Exercise directions — Every line containing "orange" should be copied out. Go through the entries and find them.

Extracted data entries:

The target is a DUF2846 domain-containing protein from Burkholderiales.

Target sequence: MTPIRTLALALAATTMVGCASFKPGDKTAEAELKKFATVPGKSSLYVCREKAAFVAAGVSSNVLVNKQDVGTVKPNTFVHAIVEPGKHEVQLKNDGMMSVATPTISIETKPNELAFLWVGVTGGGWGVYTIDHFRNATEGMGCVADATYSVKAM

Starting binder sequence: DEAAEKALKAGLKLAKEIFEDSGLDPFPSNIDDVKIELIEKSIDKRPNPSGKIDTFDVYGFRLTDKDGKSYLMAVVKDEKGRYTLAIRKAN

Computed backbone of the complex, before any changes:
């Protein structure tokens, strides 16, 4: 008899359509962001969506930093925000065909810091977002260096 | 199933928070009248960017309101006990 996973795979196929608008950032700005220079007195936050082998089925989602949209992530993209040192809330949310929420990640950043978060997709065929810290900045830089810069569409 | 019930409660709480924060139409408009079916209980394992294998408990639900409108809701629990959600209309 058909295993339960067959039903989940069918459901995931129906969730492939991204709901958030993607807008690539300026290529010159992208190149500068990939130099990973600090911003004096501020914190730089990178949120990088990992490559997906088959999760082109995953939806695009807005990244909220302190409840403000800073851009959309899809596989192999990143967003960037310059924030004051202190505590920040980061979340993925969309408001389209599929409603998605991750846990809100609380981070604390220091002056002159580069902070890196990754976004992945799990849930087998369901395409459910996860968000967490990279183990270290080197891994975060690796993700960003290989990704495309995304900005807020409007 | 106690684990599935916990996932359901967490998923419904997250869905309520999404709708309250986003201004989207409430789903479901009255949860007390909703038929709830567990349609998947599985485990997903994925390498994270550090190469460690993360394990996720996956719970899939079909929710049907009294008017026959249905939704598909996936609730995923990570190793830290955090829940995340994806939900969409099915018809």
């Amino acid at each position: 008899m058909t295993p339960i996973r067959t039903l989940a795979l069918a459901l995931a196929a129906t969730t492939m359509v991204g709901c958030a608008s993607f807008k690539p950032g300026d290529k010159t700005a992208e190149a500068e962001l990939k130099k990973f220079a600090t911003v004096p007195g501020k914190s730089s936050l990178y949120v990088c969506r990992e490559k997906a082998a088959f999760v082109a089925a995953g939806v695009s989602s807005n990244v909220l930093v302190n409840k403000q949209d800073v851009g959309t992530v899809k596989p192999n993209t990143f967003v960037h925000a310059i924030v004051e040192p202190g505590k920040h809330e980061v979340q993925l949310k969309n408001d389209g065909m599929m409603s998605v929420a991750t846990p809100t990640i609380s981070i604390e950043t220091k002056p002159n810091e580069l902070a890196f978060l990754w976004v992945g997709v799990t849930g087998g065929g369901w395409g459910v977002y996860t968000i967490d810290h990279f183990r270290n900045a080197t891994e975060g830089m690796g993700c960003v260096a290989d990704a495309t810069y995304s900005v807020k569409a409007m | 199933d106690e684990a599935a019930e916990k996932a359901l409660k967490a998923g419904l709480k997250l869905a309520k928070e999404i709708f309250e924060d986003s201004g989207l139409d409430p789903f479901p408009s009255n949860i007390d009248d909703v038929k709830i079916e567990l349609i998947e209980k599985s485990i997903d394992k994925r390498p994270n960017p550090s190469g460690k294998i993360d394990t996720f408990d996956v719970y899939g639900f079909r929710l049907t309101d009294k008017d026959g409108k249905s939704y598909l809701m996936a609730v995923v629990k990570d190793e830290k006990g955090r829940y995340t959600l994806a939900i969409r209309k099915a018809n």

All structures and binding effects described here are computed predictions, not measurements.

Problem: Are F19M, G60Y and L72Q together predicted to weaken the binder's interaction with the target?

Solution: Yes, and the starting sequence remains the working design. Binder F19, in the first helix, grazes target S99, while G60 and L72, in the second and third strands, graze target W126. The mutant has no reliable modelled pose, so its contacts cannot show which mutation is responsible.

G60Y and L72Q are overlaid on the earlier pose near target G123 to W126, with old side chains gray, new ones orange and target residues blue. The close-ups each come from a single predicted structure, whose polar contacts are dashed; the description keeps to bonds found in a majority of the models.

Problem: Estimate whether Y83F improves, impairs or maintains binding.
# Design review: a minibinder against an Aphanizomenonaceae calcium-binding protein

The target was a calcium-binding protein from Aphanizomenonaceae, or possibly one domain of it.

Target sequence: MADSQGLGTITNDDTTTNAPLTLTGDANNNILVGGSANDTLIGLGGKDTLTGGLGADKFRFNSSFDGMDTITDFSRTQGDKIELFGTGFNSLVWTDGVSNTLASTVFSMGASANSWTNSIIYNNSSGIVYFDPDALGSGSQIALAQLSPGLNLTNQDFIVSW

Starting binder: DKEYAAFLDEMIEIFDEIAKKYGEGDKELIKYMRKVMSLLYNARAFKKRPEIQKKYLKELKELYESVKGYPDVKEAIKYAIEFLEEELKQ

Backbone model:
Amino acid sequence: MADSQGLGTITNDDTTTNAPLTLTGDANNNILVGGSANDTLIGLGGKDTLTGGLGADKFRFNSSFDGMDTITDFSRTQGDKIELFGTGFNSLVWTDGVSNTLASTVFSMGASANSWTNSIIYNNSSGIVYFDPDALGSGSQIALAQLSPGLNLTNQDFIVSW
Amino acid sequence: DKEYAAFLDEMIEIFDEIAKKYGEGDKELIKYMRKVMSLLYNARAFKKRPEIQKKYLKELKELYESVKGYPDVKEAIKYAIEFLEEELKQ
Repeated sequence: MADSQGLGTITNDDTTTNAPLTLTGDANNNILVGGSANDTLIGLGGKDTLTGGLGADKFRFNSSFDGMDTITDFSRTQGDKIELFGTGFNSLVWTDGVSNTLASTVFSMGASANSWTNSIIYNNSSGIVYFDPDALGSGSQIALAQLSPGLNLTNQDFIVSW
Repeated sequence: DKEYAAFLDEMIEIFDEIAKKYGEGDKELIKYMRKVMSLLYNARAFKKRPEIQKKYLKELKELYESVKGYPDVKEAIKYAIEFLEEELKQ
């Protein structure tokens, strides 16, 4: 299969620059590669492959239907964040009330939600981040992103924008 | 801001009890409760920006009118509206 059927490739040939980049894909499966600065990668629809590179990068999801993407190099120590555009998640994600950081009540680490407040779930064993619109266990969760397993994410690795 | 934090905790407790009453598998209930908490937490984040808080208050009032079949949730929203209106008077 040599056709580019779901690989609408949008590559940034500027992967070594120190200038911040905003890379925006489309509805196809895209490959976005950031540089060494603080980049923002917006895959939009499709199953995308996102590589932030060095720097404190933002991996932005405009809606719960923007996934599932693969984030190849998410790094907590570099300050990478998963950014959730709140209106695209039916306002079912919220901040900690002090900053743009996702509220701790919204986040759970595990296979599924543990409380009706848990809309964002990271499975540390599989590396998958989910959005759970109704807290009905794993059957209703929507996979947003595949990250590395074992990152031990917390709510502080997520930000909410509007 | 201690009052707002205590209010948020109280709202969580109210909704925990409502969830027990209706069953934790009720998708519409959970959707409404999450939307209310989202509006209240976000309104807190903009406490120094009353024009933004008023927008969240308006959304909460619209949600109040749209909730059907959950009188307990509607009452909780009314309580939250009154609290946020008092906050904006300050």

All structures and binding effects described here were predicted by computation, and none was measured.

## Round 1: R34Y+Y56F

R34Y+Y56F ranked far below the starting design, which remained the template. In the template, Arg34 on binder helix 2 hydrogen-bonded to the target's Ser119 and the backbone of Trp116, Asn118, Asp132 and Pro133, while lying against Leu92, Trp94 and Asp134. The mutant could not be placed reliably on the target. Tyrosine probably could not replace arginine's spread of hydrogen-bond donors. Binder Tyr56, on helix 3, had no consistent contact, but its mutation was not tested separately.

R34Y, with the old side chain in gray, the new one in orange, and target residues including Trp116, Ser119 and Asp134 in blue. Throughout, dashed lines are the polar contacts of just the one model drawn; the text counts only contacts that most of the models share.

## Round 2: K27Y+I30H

Exercise output —
G60Y and L72Q are overlaid on the earlier pose near target G123 to W126, with old side chains gray, new ones orange and target residues blue. The close-ups each come from a single predicted structure, whose polar contacts are dashed; the description keeps to bonds found in a majority of the models.
R34Y, with the old side chain in gray, the new one in orange, and target residues including Trp116, Ser119 and Asp134 in blue. Throughout, dashed lines are the polar contacts of just the one model drawn; the text counts only contacts that most of the models share.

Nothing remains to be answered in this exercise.